Some time later, I've decided to spend yet another hour to polish the code a little bit, fix some issues and take a more general approach where some basic React features could be packed together to show various ways of doing things (like parent-child communication).
The main component, App
, basically renders the Keyboard
and a list of candidate words, where each candidate is rendered as an instance of the WordMatch
component (responsible for correct coloring of letters).
The two, App
and Keyboard
, talk to each other - the App
renders the Keyboard
but Keyboard
sends back whatever user accepts as their input.
While the top-down communication (from App
to Keyboard
) is easy, it's just passing down some arguments from the parent component to the child component,
the communication from the child to the parent can be implemented in various ways in React, in particular
- the parent can send a callback down to the child and child can just call the callback
- both parent and child can share the same Context
- both parent and child can share a Redux store
- both parent and child can share a Recoil atom
All these methods are discussed below and implemented in the source code.

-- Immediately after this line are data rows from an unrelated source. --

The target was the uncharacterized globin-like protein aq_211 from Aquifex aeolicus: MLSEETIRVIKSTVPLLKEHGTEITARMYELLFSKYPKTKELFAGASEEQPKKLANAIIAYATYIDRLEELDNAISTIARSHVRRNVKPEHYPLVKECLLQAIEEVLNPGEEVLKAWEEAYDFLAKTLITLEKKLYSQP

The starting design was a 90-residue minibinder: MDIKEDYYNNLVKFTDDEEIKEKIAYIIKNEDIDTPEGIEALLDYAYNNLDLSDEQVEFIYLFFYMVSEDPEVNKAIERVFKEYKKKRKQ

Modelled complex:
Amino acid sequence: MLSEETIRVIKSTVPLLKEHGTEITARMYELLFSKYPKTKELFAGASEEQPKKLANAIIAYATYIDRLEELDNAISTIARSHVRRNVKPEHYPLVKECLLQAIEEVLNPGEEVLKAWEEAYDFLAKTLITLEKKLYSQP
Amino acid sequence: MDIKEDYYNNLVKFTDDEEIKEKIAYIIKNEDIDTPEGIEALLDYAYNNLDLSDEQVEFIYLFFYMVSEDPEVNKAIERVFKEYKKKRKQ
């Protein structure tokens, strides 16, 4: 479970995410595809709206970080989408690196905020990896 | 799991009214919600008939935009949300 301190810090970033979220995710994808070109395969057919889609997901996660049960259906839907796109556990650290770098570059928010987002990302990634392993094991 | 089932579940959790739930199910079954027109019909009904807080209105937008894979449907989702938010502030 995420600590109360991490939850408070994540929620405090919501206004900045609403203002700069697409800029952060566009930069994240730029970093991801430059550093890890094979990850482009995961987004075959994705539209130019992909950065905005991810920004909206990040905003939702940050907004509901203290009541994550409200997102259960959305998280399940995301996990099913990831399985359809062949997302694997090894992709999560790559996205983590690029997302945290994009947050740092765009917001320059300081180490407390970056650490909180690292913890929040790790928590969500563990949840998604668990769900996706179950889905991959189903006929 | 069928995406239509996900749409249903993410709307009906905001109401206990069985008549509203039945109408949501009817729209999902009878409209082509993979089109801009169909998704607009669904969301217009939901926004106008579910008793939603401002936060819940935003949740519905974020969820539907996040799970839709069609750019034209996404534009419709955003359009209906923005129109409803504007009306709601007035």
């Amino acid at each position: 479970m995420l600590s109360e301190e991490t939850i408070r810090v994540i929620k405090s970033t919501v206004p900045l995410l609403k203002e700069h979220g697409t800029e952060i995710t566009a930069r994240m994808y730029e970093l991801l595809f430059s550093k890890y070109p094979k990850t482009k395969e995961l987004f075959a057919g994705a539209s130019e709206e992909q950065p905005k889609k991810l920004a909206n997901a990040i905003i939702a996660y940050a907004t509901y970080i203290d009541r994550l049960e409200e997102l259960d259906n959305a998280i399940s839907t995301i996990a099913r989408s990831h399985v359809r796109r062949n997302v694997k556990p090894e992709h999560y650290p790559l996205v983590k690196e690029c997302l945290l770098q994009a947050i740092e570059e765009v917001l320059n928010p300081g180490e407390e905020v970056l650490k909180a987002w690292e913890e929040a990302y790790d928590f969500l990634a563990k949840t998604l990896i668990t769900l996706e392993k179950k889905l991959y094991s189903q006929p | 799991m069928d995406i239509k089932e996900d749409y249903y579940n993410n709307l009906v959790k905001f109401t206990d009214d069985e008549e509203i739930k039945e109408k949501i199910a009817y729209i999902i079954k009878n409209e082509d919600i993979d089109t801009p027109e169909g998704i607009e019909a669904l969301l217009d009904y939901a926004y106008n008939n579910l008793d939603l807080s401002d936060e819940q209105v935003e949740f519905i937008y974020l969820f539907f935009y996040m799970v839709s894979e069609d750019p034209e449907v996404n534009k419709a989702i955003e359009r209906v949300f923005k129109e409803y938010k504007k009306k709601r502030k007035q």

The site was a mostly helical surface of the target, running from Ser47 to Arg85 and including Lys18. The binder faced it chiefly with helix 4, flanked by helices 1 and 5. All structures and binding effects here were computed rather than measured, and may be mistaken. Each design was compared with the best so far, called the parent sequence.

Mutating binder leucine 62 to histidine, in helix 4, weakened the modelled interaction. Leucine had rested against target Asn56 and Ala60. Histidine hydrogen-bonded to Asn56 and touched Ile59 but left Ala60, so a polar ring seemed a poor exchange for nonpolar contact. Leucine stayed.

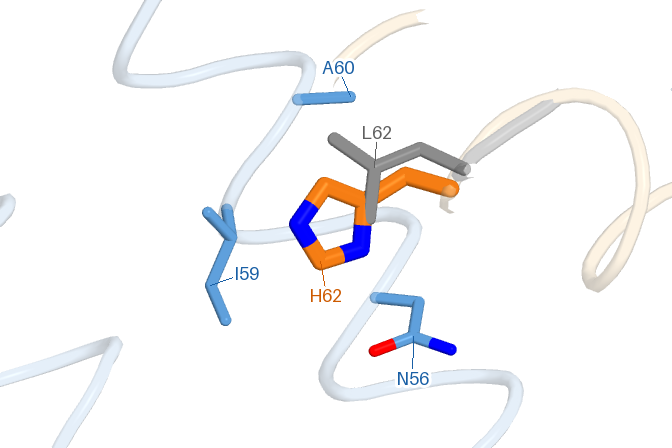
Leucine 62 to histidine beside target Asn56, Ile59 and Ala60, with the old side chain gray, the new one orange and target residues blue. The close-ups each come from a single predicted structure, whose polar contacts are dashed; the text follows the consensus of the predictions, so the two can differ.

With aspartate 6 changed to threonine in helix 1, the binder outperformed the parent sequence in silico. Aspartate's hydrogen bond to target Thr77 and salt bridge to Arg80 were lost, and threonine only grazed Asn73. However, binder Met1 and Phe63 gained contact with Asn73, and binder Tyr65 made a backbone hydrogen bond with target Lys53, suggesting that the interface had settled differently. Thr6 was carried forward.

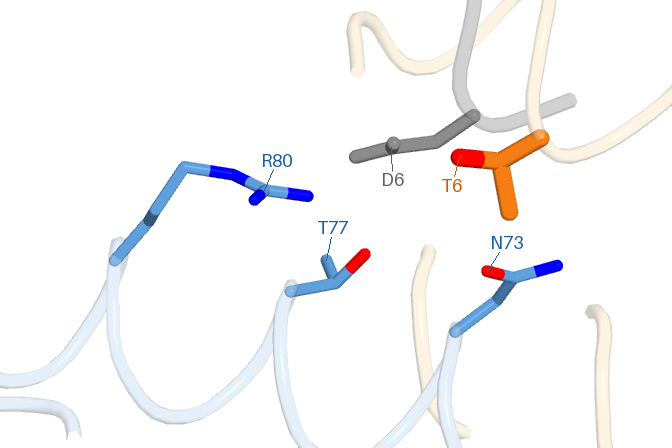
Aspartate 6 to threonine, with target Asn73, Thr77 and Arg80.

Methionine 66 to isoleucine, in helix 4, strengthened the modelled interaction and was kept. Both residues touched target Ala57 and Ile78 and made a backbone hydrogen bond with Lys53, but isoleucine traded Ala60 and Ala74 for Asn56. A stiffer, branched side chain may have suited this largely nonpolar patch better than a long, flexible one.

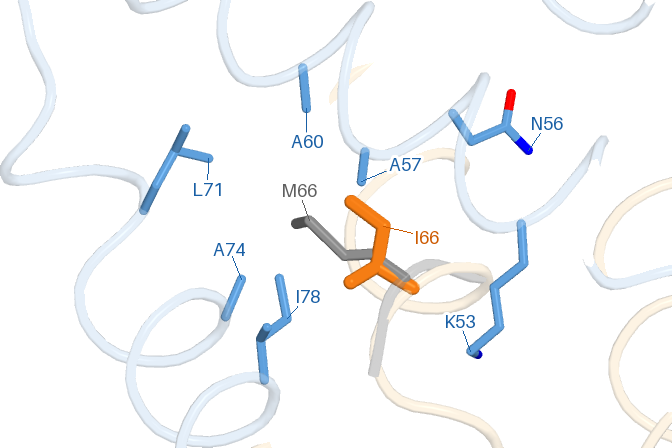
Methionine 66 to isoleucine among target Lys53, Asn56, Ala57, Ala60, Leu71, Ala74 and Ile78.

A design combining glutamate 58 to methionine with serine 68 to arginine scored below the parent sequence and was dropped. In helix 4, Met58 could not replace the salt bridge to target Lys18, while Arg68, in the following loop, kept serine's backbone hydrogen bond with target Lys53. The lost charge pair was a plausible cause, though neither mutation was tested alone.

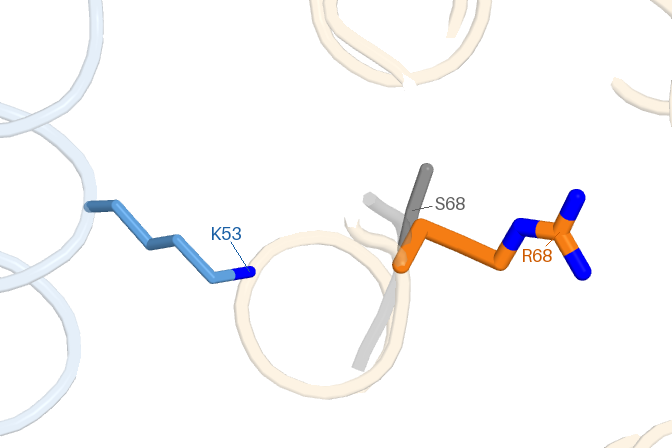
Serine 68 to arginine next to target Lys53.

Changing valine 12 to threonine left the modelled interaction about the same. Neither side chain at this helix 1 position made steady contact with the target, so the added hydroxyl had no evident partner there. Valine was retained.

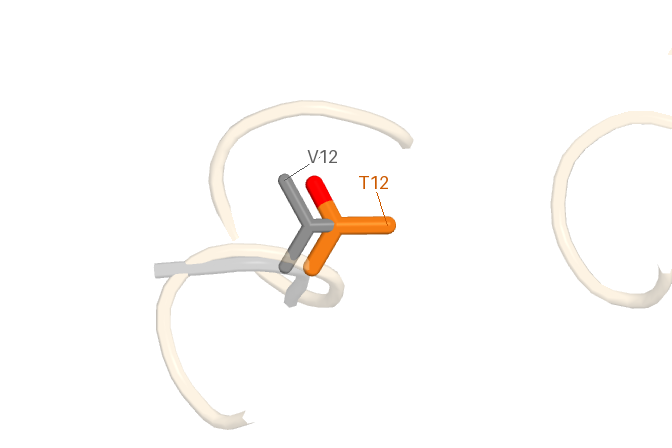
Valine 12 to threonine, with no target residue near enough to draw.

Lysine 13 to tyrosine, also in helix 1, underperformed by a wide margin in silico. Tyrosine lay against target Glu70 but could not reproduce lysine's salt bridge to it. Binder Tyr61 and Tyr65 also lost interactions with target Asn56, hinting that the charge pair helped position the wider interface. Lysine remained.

This approach involves a callback that is passed from the parent component to the child component. In this case, the callback, onWordTyped
is passed between App
and Keyboard
.
The parent component passes the callback to the child
const App = () => {
...
function onWordTyped( newWord: string ) {
setWords( ... );
}
return <>
...
<Keyboard1 ... onWordTyped={onWordTyped} />
</>;
}
The child component retrieves the callback and uses it to pass the data to the parent
const Keyboard1 = ({..., onWordTyped} : {..., onWordTyped: (word: string) => void}) => {
...
function tryAcceptWord() {
...
onWordTyped(word);
}
}
This callback-passing style of communication is easy when there's a direct parent-child relation. However, when there are other components between, like
App
-> Foo
-> Bar
-> Qux
-> Keyboard
, passing a callback through the component tree just because there's a component down there below that
needs it, would result in more verbose code.

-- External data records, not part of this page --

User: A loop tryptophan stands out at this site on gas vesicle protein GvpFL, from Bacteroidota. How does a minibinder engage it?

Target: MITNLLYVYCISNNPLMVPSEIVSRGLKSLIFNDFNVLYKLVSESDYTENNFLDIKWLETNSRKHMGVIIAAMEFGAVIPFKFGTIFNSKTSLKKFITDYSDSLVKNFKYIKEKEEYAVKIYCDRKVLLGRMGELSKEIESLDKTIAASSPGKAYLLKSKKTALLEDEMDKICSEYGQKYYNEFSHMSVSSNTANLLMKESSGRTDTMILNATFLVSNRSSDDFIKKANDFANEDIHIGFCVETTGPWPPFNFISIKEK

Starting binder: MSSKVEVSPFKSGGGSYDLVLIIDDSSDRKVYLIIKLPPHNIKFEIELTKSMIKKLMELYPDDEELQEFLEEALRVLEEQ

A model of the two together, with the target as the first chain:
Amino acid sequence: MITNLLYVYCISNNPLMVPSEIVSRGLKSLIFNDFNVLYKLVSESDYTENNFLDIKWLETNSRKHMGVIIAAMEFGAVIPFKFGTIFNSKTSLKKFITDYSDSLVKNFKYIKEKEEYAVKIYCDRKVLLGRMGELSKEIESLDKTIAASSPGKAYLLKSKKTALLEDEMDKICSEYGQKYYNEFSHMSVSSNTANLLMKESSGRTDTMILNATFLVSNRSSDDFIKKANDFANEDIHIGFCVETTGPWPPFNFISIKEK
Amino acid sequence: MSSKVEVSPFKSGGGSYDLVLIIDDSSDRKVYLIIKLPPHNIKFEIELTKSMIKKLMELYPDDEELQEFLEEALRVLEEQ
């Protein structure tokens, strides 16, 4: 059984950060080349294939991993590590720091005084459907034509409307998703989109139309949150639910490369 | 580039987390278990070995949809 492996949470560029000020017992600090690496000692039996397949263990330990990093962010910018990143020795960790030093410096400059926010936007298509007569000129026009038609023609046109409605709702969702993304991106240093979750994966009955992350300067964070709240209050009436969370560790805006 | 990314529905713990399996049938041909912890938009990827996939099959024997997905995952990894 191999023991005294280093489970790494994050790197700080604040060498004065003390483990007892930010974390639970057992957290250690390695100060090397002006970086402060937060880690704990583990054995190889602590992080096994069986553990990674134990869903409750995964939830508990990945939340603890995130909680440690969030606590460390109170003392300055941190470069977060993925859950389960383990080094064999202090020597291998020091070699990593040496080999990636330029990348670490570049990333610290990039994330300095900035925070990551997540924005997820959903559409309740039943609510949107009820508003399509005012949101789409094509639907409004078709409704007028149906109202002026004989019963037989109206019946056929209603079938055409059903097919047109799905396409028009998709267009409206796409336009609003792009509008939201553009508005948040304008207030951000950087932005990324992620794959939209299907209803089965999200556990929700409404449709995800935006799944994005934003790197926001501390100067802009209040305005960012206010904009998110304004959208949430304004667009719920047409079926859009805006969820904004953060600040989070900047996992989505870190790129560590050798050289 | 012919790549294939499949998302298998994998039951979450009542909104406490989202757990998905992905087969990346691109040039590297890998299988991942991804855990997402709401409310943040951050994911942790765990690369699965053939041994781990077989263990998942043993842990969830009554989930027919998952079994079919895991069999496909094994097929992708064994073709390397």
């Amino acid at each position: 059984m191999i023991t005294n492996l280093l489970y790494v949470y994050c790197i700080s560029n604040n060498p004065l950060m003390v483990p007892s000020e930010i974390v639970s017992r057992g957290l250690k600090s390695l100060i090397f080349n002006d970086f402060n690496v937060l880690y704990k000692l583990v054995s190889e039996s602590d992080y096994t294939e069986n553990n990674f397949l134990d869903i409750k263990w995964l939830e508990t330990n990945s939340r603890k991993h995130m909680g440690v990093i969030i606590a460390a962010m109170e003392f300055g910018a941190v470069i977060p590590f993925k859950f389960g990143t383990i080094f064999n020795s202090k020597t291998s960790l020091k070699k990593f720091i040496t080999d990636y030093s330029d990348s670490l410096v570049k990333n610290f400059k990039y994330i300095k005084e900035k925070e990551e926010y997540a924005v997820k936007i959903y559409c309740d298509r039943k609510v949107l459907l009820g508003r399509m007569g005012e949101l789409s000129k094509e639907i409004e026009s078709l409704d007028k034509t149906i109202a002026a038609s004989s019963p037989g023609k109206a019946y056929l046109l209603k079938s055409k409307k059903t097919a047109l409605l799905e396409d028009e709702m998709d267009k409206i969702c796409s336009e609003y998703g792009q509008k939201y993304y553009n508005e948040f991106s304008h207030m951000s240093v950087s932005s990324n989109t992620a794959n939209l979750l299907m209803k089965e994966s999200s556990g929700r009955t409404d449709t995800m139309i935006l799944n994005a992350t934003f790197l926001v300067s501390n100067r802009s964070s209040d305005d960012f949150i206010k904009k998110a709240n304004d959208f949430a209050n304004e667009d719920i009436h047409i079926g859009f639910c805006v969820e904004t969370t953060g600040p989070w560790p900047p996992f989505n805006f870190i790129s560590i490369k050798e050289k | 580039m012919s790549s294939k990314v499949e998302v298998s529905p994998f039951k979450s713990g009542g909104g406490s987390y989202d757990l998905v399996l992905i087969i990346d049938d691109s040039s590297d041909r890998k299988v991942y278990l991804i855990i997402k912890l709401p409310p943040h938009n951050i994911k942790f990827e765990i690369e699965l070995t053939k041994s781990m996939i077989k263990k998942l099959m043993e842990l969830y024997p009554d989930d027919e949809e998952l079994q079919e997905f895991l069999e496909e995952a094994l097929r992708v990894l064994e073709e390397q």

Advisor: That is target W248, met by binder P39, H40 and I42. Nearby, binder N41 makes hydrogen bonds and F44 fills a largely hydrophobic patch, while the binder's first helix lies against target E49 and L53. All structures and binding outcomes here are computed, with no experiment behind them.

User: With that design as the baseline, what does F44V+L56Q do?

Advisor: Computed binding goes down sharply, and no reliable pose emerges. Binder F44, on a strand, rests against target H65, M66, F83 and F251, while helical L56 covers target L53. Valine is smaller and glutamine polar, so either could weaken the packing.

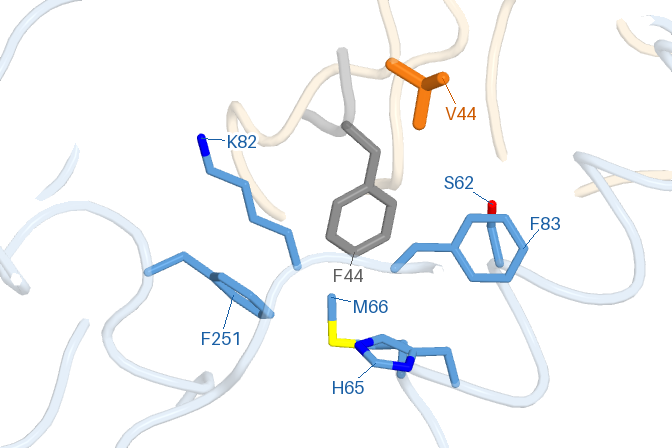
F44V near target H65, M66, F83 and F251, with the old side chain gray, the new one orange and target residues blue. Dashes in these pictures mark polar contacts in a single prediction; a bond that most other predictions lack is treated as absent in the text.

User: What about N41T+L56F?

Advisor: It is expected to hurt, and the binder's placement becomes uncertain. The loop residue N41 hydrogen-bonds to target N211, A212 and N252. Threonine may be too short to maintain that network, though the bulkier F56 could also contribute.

The shared context approach immediately solves the issue pointed out in above. There's no need for passing down the callback through the component tree anymore.
Instead, all components are wrapped in a context which is a component that exposes some data and actions but the state of the context can be accessed in any component down the component tree, directly.
You start this approach with defining the context
type KeyboardContextPayload = {
acceptedWord: string
}
type KeyboardContextType = {
payload: KeyboardContextPayload,
setPayload: (w: KeyboardContextPayload) => void //React.Dispatch<React.SetStateAction<string>>
};
const KeyboardContext = createContext<KeyboardContextType>({ payload: null, setPayload: null });
export { KeyboardContextPayload };
export default KeyboardContext;
and the context provider component
const KeyboardContextProvider = ({children} : {children: ReactNode}) => {
const [payload, setPayload] = useState<KeyboardContextPayload>(null);
const context = {payload, setPayload};
return <KeyboardContext.Provider value={context}>
{children}
</KeyboardContext.Provider>
}
export default KeyboardContextProvider;
and then you just wrap the top-level component in the context so that instead of just
<App />
it's
<KeyboardContextProvider>
<App />
</KeyboardContextProvider>
at the top level.
Both the parent and the child component reference the context from the wrapper component
...
const { payload, setPayload } = useContext(KeyboardContext);
...
but the child component sets the new state
const Keyboard2 = (...) => {
...
function tryAcceptWord() {
...
setPayload({acceptedWord: word});
}
}
and the parent component has an effect hook with payload
as the dependency
const App = () => {
...
useEffect( () => {
...
}, [payload] );
}
A shortcomming of this approach is that it's not that obvious how to define multiple separate contexts (but there are other valid approaches).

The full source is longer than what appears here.